Эсфирь махнула рукой — дескать, пустяки. Она вгляделась в лицо мужчины и шёпотом спросила:
— Мойша!
— Да здесь я, здесь, — проворчал Моисей. — Где ещё мне быть?
— А этот парень, что живёт в твоём теле, он наш?
— Атеист я! — вскричал Ричи. — Убеждённый, чистокровный атеист.
— О, сечёшь фишку? — сказал Моисей. — Атеизм — первый шаг на пути к иудаизму.
— Ни за что на свете! — воскликнул Ричи.
— А какого толка атеизма ты придерживаешься?

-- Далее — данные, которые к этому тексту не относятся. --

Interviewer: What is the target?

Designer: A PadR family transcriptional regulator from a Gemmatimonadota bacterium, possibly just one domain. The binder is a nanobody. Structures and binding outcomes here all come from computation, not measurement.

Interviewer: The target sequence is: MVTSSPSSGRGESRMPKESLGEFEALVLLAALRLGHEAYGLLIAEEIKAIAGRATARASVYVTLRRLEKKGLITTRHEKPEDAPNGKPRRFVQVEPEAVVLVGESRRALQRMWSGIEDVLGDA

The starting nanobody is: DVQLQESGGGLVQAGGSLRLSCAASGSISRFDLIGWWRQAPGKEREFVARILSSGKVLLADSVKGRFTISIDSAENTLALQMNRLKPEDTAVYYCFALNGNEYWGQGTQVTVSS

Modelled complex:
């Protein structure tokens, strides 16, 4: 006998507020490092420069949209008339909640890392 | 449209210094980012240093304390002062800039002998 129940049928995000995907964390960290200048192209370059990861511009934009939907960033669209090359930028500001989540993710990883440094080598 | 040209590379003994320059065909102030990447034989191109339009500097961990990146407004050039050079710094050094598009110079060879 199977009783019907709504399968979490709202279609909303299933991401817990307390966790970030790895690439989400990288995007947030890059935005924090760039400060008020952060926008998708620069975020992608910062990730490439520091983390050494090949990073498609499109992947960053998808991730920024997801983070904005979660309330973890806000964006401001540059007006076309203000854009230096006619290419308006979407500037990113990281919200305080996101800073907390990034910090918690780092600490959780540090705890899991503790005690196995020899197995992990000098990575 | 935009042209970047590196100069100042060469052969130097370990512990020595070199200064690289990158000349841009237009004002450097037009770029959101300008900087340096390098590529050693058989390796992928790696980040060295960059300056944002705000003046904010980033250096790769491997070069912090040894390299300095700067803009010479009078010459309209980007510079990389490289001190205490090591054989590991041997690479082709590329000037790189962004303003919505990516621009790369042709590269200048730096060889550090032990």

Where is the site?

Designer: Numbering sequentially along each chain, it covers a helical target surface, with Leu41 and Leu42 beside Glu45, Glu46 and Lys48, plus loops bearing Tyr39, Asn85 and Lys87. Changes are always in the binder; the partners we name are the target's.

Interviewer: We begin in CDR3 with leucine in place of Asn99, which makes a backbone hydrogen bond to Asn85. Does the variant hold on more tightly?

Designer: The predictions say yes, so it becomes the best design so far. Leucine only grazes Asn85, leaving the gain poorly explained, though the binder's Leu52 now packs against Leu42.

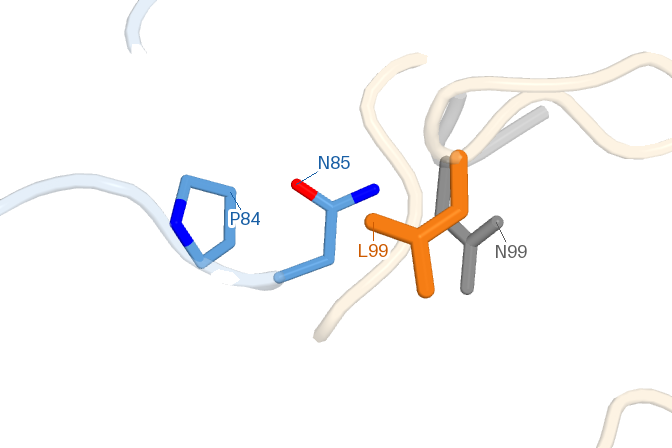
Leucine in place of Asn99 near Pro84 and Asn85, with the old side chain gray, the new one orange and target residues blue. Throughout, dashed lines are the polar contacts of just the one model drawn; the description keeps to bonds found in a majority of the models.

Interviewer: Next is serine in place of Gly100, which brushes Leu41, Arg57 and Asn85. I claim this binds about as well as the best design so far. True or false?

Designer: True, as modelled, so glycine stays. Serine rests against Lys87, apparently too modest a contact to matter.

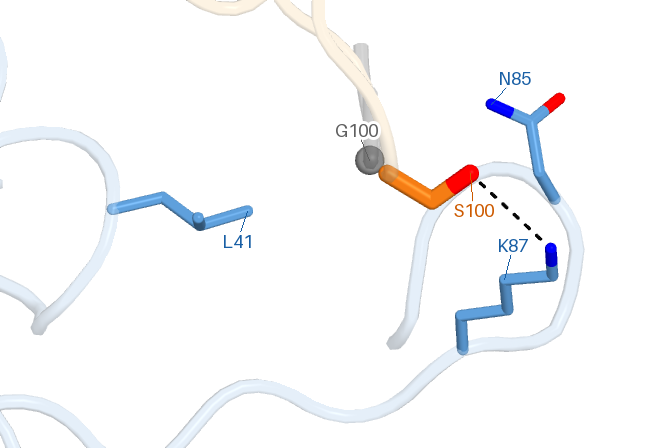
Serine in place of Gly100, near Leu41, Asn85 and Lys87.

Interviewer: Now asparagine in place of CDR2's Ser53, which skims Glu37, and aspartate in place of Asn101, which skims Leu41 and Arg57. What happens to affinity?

— А что, у атеизма есть ещё и толки?
— Минимум два: интеллектуальный и инстинктивный.
— Ага!
— Что «ага»?
— Ты только что сам подтвердил мою любимую идею. Евреи никогда не бывают инстинктивными атеистами. Евреи, даже самые глупые, рождаются с сомнениями в мозгах и готовы спорить по любому поводу. Поэтому все евреи — интеллектуалы. И если уж еврей решится на самоубийство, то не раньше, чем поспорит об этом сам с собой, долго и взвешенно, и примет во внимание Божье мнение о суициде.
В дверь позвонили снова. Грелич открыл.
— Соломончик! — восторженно воскликнул он, обнаружив за дверью высокого чернокожего человека. — Соломон Гранди, эфиопский еврей, — пояснил он Ричи.